BACKGROUND: Risk assessment in pulmonary arterial hypertension (PAH) is fundamental to guiding treatment and improved outcomes. Clinical models are excellent at identifying high-risk patients, but leave uncertainty amongst moderate-risk patients. RESEARCH QUESTION Can a multiple blood biomarker model of PAH, using previously described biomarkers, improve risk discrimination over current models? STUDY DESIGN AND METHODS: Using a multiplex enzyme-linked immunosorbent assay, we measured N-terminal fragment of the prohormone brain natriuretic peptide (NT-proBNP), soluble suppressor of tumorigenicity, IL-6, endostatin, galectin 3, HDGF, and insulin-like growth factor binding proteins (IGFBP1-7) in training (n = 1,623), test (n = 696), and validation (n = 237) cohorts. Clinical variables and biomarkers were evaluated by principal component analysis. NT-proBNP was not included to develop a model independent of NT-proBNP. Unsupervised k-means clustering classified participants into clusters. Transplant-free survival by cluster was examined using Kaplan-Meier and Cox proportional hazard regressions. Hazard by cluster was compared with NT-proBNP, Registry to Evaluate Early and Long-Term PAH Disease Management (REVEAL), and European Society of Cardiology (ESC) and European Respiratory Society (ERS) risk models alone and combined clinical and biomarker models.
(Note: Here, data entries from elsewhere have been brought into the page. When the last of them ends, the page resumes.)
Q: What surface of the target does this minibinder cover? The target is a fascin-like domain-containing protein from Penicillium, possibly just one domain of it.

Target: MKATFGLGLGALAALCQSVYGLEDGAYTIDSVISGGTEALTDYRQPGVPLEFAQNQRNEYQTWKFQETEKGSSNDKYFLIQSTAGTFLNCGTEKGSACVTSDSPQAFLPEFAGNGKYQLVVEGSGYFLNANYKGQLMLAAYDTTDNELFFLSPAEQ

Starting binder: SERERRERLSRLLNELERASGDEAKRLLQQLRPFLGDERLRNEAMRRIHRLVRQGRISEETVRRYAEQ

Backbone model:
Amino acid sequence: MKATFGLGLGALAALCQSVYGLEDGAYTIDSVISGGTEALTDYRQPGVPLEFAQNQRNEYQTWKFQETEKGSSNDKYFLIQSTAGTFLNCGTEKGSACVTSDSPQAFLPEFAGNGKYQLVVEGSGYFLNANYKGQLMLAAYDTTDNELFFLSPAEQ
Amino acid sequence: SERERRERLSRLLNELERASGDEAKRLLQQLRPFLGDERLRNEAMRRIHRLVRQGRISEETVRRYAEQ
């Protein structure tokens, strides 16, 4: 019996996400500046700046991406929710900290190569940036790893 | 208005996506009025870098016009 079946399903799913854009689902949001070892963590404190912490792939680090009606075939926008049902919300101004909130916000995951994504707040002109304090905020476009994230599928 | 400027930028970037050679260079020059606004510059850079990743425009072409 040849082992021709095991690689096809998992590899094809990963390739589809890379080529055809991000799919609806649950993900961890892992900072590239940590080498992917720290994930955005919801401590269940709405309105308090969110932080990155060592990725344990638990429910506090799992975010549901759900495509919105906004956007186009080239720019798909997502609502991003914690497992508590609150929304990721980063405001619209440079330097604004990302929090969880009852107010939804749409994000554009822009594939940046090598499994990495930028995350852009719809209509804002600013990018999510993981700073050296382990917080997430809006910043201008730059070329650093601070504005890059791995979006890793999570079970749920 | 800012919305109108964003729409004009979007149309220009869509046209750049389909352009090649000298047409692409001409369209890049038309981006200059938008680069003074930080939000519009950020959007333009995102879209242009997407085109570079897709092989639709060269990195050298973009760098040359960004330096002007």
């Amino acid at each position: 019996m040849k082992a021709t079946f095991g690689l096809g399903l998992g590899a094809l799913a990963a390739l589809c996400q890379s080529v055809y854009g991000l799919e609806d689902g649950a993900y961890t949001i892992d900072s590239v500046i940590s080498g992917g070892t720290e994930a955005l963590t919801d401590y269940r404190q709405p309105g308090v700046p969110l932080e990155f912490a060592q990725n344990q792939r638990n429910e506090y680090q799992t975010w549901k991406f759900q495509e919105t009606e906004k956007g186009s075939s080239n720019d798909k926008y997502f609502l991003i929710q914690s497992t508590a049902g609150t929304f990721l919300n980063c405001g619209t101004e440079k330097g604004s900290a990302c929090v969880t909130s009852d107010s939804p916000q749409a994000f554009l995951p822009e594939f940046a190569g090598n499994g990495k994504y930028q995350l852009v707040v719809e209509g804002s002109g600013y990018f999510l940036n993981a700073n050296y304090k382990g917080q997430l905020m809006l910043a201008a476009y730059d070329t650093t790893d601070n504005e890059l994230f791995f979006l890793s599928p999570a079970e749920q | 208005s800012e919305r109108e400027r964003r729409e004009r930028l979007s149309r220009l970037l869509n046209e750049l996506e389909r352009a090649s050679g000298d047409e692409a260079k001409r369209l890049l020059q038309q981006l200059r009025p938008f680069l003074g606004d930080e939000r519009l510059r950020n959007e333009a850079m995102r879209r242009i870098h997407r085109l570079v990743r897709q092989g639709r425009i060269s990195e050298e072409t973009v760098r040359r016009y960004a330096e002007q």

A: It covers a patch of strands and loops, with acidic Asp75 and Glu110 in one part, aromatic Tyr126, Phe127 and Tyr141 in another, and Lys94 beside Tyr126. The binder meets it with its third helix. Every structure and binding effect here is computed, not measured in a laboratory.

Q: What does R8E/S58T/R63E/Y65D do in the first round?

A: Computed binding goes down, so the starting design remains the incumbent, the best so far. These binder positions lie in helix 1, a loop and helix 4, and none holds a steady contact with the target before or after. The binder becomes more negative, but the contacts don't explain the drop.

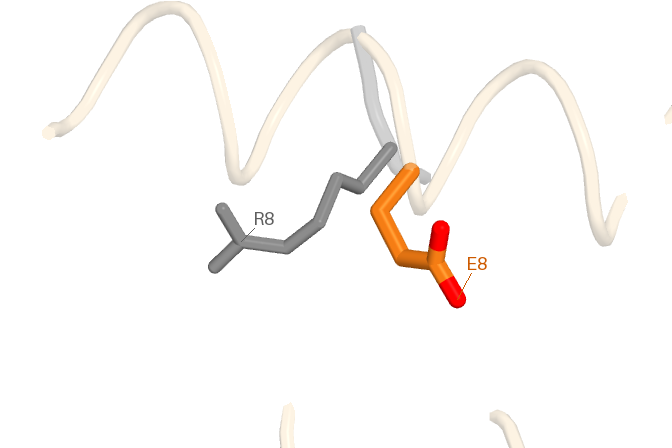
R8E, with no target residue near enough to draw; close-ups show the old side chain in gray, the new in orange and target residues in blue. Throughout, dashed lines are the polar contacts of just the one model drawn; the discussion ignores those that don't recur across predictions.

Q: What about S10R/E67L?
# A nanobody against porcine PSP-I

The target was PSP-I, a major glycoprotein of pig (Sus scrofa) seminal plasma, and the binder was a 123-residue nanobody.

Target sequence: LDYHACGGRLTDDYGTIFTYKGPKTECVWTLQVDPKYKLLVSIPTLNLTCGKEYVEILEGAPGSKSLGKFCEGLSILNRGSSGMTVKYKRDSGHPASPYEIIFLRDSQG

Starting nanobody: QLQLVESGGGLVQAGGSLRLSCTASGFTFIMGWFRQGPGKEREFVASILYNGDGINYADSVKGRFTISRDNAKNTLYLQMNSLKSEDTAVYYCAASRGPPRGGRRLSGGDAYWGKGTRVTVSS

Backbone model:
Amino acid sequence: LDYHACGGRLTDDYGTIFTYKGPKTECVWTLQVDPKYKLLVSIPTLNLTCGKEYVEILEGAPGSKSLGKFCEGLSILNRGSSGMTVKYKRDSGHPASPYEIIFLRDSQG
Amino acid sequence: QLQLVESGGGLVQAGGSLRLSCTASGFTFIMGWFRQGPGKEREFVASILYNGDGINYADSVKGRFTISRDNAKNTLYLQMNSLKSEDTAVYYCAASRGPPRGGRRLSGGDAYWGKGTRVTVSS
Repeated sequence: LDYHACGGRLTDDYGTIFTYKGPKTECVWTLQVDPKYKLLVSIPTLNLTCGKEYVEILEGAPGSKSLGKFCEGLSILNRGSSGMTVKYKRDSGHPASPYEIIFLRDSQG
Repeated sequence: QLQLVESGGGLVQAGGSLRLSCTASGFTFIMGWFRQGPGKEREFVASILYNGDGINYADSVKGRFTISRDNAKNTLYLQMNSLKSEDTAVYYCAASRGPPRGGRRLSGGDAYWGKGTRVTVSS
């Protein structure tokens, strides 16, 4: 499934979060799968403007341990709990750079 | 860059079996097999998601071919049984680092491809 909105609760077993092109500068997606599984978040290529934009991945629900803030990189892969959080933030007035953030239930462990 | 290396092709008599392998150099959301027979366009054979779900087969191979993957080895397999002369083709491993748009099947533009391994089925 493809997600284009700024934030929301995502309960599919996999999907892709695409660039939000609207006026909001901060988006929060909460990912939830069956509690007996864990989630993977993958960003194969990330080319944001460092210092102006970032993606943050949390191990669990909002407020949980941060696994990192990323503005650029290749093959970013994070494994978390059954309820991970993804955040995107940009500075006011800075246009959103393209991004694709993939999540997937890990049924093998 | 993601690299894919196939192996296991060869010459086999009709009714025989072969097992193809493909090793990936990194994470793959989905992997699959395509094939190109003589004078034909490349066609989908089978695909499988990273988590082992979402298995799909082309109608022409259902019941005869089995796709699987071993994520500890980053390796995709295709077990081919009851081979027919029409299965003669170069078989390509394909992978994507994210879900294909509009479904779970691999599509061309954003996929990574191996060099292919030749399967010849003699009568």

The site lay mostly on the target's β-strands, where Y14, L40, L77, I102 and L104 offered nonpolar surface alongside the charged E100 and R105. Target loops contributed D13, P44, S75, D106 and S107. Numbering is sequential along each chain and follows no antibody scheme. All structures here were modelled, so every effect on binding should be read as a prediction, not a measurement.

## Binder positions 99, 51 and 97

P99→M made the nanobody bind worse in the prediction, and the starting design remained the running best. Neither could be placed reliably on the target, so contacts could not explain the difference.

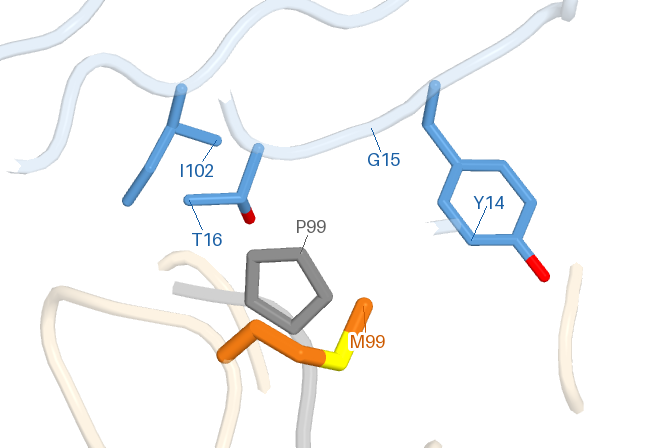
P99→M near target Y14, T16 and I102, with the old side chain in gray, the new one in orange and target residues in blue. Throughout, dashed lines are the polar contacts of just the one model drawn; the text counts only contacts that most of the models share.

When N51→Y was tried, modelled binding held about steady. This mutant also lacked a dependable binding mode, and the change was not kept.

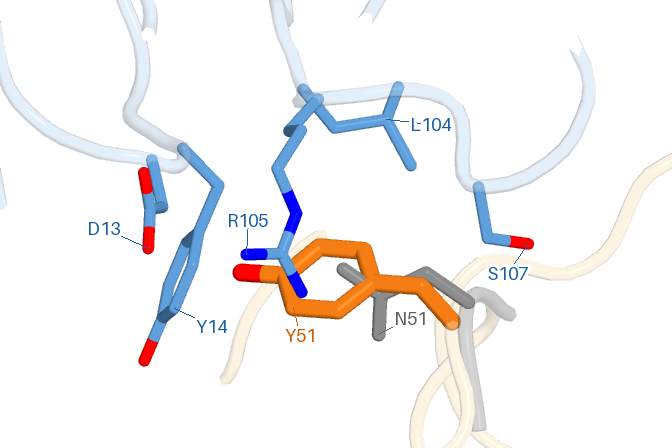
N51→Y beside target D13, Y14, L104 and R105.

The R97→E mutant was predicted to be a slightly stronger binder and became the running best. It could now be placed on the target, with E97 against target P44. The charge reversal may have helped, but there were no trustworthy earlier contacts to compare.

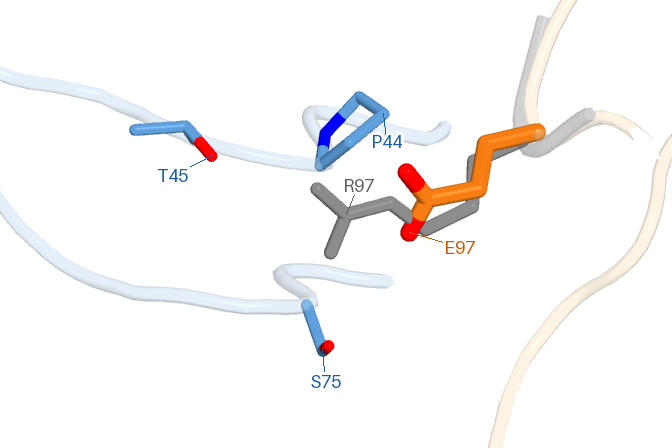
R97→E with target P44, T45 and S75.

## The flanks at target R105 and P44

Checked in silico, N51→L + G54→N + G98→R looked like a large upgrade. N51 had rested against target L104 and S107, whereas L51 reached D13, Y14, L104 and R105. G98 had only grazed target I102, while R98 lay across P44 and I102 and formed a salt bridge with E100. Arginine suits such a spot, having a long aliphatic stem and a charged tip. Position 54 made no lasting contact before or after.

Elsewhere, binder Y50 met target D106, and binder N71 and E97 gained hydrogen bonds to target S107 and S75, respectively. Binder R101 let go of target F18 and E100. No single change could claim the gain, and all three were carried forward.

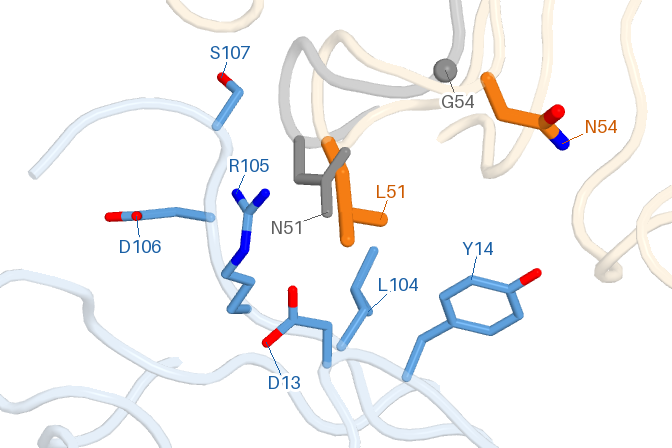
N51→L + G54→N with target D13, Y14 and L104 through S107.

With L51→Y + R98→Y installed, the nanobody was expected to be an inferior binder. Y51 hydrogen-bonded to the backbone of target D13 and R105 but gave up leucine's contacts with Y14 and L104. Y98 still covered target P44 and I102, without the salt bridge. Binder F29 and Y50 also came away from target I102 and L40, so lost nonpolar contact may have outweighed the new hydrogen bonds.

RESULTS: The algorithm generated 5 clusters with good risk discrimination using 6 biomarkers, weight, height, and age at PAH diagnosis. In the test and validation cohorts, the biomarker model alone performed equivalent to REVEAL (area under the receiver operating characteristic curve, 0.74). Adding the biomarker model to the ESC and ERS score and REVEAL score improved the ESC and ERS score and REVEAL score. The best overall model was the biomarker model adjusted for NT-proBNP with the best C statistic, Akaike information criterion, and calibration for the adjusted model compared with either the biomarker or NT-proBNP model alone. INTERPRETATION: A multibiomarker model alone was equivalent to current PAH clinical mortality risk prediction models and improved performance when combined and added to NT-proBNP. Clinical risk scores offer excellent predictive models, but require multiple tests; adding blood biomarkers to models can improve prediction or can enable more frequent, noninvasive monitoring of risk in PAH to support therapeutic decision-making.